Tempering is a heat treatment process which is applied in order to make the hardened and relatively brittle material tougher. This involves increasing the temperature in the region of +160 °C to +650 °C with an adequate holding period and subsequent cooling to room temperature.
Tempering reduces the hardness, the strength decreases and the ductility and toughness increase. Depending on the type of steel, any residual austenite present is converted at temperatures in excess of +230 °C. During the tempering of steels, different temper colours are produced as a function of the tempering temperature, see table, Annealing and temper colours, Page 296.

The combination of hardening and tempering at a temperature in excess of +500 °C is referred to as quenching and tempering. Quenching and tempering is intended to produce an optimum ratio between strength and toughness.

In the case of surface layer hardening, austenitisation and hardening are restricted to the surface layer of the workpiece. In most cases, the material is heated by electric induction (medium or high-frequency alternating current) or by gas burners. The material is quenched by dipping or spraying.
Through the surface layer hardening of components that have already been quenched and tempered, a high basic strength can be combined with a high surface hardness in areas that are subjected to particularly high loads. The thickness of the hardened surface layer results from the hardness profile as the surface hardening depth SHD in mm (synonym: surface layer hardening depth); cf. standard DIN EN 10328:2005.

Case hardening (carburising, carbonitriding) involves carburising or carbonitriding followed by hardening.
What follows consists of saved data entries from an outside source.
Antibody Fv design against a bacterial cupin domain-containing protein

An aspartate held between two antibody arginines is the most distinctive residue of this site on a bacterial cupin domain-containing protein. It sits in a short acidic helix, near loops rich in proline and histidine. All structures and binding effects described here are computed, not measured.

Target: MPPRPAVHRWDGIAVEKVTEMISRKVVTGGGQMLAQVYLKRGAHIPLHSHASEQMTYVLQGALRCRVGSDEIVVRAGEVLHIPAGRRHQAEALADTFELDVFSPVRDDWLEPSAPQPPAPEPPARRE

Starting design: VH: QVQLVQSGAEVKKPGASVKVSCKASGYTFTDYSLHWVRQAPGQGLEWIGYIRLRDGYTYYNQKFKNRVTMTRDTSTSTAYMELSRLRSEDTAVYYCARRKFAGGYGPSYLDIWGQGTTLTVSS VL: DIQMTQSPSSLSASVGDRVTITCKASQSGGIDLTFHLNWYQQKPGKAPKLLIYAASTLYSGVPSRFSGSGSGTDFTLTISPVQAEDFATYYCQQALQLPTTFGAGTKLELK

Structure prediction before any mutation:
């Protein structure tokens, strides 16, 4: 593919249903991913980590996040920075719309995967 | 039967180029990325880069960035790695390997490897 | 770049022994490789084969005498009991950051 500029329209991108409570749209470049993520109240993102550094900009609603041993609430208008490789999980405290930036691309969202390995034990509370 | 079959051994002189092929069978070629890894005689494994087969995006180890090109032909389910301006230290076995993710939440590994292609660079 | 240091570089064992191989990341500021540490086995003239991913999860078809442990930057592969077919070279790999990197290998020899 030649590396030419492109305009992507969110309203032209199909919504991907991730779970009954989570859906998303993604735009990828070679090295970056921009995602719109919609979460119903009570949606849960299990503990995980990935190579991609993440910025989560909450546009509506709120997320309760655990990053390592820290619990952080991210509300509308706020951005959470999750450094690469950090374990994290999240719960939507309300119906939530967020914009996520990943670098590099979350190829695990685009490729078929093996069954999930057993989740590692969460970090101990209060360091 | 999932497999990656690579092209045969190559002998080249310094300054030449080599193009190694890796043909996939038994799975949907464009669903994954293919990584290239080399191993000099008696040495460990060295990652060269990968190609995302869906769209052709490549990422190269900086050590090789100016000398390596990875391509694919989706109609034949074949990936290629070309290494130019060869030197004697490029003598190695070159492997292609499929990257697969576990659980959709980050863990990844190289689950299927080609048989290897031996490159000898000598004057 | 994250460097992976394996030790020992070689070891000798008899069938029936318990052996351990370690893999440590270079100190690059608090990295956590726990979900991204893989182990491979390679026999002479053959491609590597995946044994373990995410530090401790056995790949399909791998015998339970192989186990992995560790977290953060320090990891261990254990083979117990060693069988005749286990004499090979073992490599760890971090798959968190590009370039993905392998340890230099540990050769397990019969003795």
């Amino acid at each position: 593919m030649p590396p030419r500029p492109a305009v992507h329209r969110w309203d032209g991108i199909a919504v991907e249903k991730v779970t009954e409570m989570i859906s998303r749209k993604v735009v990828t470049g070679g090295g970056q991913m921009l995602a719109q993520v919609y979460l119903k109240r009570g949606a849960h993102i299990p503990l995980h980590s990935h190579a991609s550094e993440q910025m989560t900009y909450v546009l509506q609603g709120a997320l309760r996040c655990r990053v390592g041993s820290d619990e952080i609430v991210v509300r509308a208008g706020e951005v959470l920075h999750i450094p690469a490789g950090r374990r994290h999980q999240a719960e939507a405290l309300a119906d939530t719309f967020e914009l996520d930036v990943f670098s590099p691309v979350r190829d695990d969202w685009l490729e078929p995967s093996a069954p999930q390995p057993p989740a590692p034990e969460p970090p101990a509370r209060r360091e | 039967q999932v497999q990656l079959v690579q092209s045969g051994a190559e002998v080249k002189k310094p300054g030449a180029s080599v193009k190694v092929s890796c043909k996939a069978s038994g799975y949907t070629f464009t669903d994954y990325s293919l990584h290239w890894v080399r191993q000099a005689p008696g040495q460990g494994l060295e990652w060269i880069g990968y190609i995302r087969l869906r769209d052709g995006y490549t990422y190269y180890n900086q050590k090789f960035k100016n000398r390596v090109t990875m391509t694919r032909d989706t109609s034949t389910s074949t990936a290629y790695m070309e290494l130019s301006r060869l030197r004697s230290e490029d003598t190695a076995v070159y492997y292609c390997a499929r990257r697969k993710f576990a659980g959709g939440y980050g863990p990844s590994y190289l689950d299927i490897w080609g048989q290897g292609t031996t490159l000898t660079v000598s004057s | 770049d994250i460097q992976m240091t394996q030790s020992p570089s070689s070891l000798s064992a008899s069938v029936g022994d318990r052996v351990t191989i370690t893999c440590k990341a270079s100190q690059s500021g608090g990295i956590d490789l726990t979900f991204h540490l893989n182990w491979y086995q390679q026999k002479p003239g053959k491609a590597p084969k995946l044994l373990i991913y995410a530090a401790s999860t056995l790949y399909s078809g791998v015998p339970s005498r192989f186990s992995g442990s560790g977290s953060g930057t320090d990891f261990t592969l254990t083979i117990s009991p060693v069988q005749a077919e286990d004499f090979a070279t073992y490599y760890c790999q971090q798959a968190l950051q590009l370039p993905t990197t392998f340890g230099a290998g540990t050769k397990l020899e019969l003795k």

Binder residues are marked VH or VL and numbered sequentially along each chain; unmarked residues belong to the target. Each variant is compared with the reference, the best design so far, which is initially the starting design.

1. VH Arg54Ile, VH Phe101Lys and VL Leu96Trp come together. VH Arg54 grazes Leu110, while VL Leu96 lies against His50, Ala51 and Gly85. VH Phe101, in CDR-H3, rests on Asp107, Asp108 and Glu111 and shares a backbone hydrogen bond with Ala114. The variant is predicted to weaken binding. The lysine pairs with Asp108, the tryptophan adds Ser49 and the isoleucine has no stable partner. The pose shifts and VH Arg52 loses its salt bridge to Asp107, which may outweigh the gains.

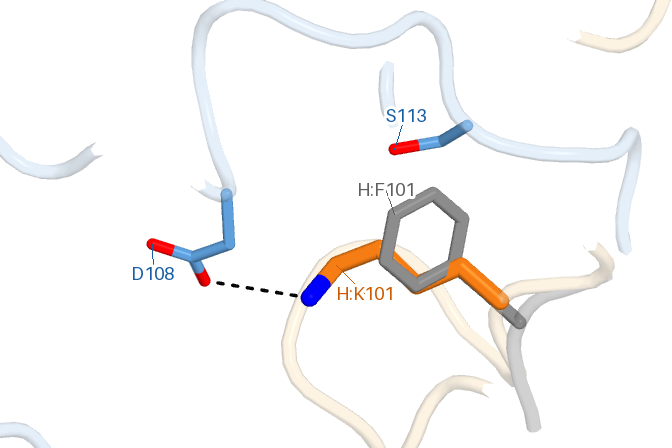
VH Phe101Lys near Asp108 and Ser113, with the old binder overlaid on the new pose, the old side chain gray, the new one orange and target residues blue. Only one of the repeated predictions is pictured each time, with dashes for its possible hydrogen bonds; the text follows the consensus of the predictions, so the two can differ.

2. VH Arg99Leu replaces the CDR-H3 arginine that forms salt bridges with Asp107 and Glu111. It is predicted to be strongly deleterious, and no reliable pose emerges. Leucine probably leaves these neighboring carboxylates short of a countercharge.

This hardening either takes place directly afterwards, or after the material concerned has been subjected to intermediate cooling and re-heated to an appropriate hardening temperature.

Depending on the required use characteristics and the subsequent machining requirements, the material is tempered, or deep-cooled and tempered, after hardening.

Case hardening gives the surface layer of workpieces a significantly higher level of hardness and the entire workpiece improved mechanical properties. To this end, the surface layer is enriched with carbon (carburising) or carbon and nitrogen (carbonitriding) before hardening. In comparison with carburisation, additional enrichment with nitrogen results in increased hardenability (by changing the transformation behaviour in the surface layer) and, after hardening, in improved annealing resistance.

During bainitic hardening (isothermal transformation in the bainite stage), the material is first heated to and maintained at the austenitising temperature. The material is cooled to a temperature of between +200 °C and +350 °C, depending on the steel, and kept at this temperature until the steel structure has transformed to bainite. The material is then cooled to room temperature. In this state, the hardness is less than that of martensite, but toughness is increased.
This process is regarded as an alternative to hardening if a high level of toughness is required without a high level of hardness, and if distortion and dimensional changes have to be minimised.

Besides, this is precipitation hardening process.

Precipitation hardening consists of solution annealing, quenching and ageing above room temperature (hot ageing). Ageing results in the segregation and separation of intermetallic compounds made up of specific solution elements dissolved in the base material. This changes material properties, for example hardness, strength, ductility and toughness.